Mo-99, which can be produced from either highly enriched or low-enriched uranium, is the source for technetium-99m: a gamma-emitting isotope commonly used for medical diagnoses. While suppliers for decades have relied on highly enriched uranium to generate the targets for isotope production, they are increasingly transitioning to use of proliferation-resistant low-enriched uranium or other means.
The Institute for Radioelements in Fleurus, Belgium, some 40 miles over the road from the capital city Brussels, is in the process of switching over Mo-99 production to low-enriched uranium from highly enriched uranium.
In the meantime, DOE’s semiautonomous National Nuclear Security Administration (NNSA), which controls the U.S. stockpile of highly enriched uranium, has applied for a license from the Nuclear Regulatory Commission to export nearly 5 kilograms of the material to the Belgian company for conversion into Mo-99.
As part of a nonproliferation effort aimed at reducing the spread of weapon-usable material abroad, the American Medical Isotopes Production Act of 2012 (AMIPA) set a January 2020 end date for export of highly enriched uranium for production of Mo-99. However, the law allowed DOE and the Department of Health and Human Services to delay the export ban by up to six years, to January 2026.
Brouillette, though, told the lawmakers that his delay on the export ban would last no more than two years.
With DOE’s finding that low-enriched uranium production of Mo-99 does not meet U.S. needs, one of the hurdles for granting the NNSA export license is now removed.
NorthStar Medical Radioisotopes, of Beloit, Wis., has supplied the medical isotope in the U.S. for just over a year.
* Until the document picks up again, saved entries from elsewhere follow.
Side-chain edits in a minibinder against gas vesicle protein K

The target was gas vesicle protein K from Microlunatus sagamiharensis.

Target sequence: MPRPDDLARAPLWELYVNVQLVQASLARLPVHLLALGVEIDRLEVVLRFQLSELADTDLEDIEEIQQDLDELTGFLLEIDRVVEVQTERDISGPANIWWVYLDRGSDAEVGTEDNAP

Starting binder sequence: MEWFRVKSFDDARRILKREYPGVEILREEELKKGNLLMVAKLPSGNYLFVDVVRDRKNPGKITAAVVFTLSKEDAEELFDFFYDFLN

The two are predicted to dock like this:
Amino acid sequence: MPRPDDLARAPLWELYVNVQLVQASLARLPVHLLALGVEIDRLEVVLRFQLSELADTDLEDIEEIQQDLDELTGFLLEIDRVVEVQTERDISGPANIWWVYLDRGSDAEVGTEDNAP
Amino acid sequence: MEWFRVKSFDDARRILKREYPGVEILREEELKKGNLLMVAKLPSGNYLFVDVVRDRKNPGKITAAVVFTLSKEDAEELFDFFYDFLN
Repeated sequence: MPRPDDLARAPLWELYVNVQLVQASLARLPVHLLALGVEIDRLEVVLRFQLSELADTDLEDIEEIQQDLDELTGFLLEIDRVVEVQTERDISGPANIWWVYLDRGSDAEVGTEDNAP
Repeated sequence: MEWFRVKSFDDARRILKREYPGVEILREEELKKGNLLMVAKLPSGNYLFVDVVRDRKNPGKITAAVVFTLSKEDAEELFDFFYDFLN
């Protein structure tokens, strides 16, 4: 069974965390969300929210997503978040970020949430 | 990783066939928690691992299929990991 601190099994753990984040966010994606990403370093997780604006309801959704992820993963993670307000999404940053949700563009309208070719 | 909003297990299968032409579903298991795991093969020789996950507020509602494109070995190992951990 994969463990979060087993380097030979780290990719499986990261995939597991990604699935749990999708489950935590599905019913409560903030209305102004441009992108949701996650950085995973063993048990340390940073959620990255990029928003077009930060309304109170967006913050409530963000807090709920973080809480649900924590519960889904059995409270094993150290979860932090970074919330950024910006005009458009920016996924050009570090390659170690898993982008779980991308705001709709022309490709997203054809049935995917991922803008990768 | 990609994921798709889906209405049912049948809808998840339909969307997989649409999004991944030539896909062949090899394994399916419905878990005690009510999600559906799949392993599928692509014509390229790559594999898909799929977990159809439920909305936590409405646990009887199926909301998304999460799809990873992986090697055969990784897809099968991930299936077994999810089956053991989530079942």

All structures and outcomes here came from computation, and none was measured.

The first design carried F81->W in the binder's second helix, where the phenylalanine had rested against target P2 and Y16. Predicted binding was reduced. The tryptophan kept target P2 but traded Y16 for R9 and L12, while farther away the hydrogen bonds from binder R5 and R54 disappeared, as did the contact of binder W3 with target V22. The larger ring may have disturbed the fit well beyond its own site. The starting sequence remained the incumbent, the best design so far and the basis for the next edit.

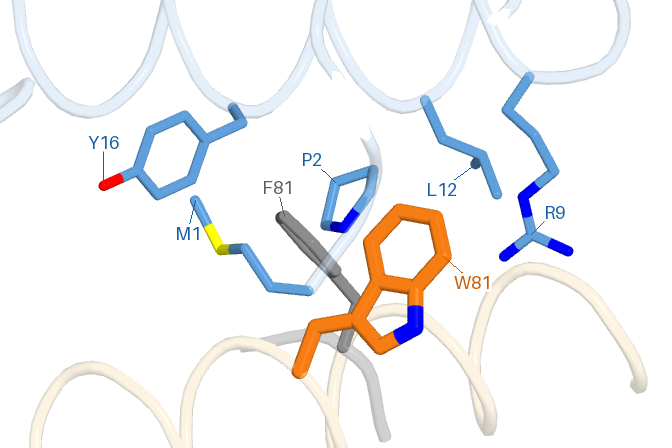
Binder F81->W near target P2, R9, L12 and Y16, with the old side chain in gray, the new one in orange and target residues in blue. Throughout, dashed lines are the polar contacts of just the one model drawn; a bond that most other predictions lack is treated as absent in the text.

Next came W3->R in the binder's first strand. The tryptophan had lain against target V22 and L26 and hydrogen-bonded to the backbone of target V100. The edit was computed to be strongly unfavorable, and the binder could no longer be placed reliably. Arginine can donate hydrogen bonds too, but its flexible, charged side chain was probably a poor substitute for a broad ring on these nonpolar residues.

It objected to the NNSA export application, along with isotope producer Curium, the nongovernmental Nuclear Threat Initiative, and the head of the University of Texas’ Nuclear Proliferation Prevention Project.
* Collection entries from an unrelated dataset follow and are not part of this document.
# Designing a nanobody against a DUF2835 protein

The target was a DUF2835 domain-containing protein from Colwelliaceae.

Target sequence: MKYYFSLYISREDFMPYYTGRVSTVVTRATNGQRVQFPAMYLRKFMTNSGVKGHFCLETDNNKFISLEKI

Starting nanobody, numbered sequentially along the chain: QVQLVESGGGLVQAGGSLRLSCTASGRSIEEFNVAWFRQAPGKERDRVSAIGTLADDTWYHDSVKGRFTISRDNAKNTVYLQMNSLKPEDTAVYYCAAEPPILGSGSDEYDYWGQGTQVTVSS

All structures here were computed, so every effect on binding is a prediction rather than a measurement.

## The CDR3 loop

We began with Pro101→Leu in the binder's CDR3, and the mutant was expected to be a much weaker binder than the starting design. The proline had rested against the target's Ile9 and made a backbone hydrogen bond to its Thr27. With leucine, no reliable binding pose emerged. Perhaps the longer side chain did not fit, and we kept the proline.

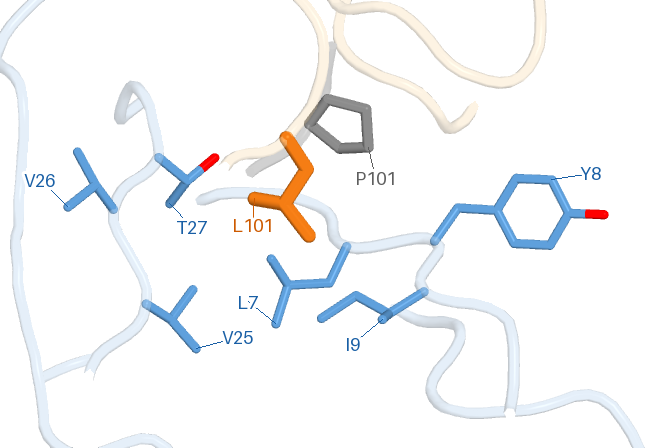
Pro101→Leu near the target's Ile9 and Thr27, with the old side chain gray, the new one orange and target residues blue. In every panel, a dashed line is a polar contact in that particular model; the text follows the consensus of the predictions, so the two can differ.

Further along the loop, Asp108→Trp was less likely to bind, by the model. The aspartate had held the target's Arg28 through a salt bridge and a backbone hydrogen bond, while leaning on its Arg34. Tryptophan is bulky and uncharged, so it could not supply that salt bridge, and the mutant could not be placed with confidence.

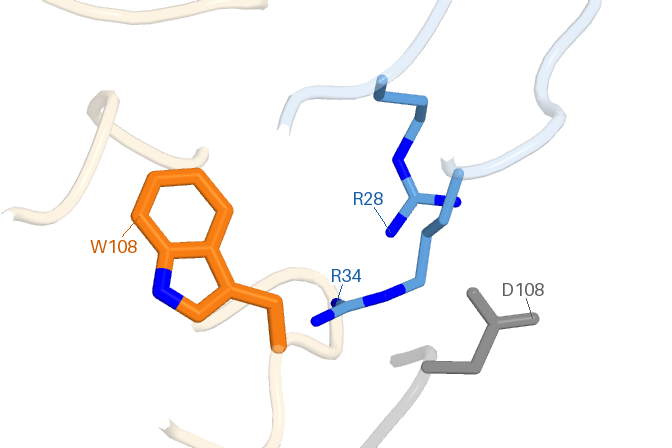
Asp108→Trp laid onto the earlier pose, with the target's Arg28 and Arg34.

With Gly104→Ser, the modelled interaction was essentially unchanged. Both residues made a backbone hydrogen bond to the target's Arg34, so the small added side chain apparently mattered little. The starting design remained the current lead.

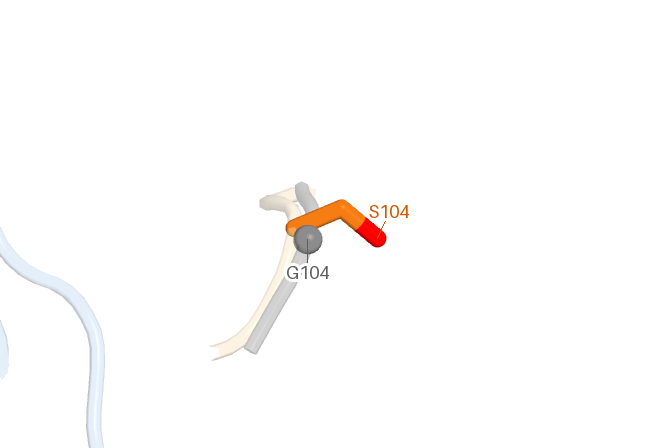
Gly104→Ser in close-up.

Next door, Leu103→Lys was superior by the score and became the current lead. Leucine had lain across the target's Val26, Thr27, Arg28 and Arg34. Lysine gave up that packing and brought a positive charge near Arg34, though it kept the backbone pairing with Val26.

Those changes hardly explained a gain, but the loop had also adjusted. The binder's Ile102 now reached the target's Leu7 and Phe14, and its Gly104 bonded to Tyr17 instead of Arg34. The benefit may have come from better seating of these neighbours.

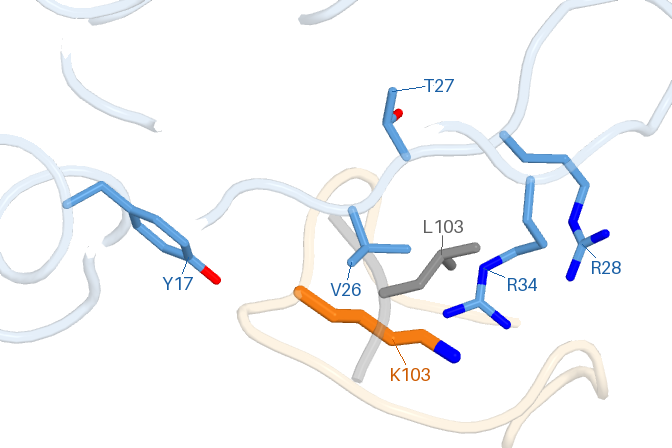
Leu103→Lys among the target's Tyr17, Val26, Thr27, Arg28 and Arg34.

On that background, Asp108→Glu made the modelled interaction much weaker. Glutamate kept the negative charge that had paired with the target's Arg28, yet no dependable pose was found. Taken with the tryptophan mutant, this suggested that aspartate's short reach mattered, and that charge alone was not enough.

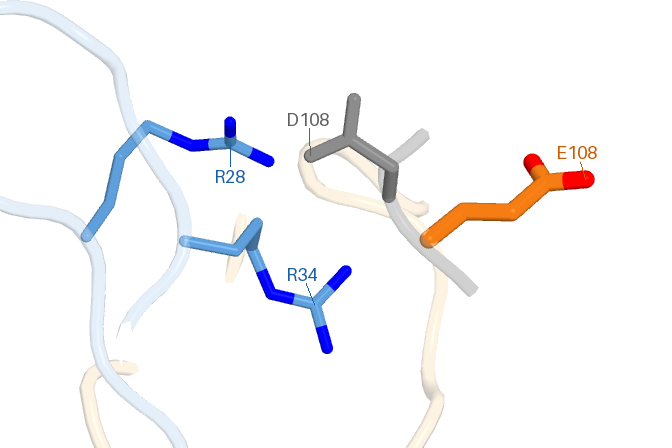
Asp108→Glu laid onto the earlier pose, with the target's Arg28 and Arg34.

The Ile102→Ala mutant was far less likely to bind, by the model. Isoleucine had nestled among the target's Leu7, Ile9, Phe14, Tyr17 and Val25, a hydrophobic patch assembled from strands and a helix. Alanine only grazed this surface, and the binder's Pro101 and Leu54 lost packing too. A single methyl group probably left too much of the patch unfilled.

“By granting a blanket 2-year extension, DOE perversely incentivizes the Belgian company to delay conversion to LEU targets, thereby undercutting the other companies (many U.S.-based) that have complied with AMIPA by making substantial investments to convert to – or initiate with the help of DOE subsidies – production of medical isotopes without HEU,” Alan Kuperman, Proliferation Prevention Project founding coordinator, said by email.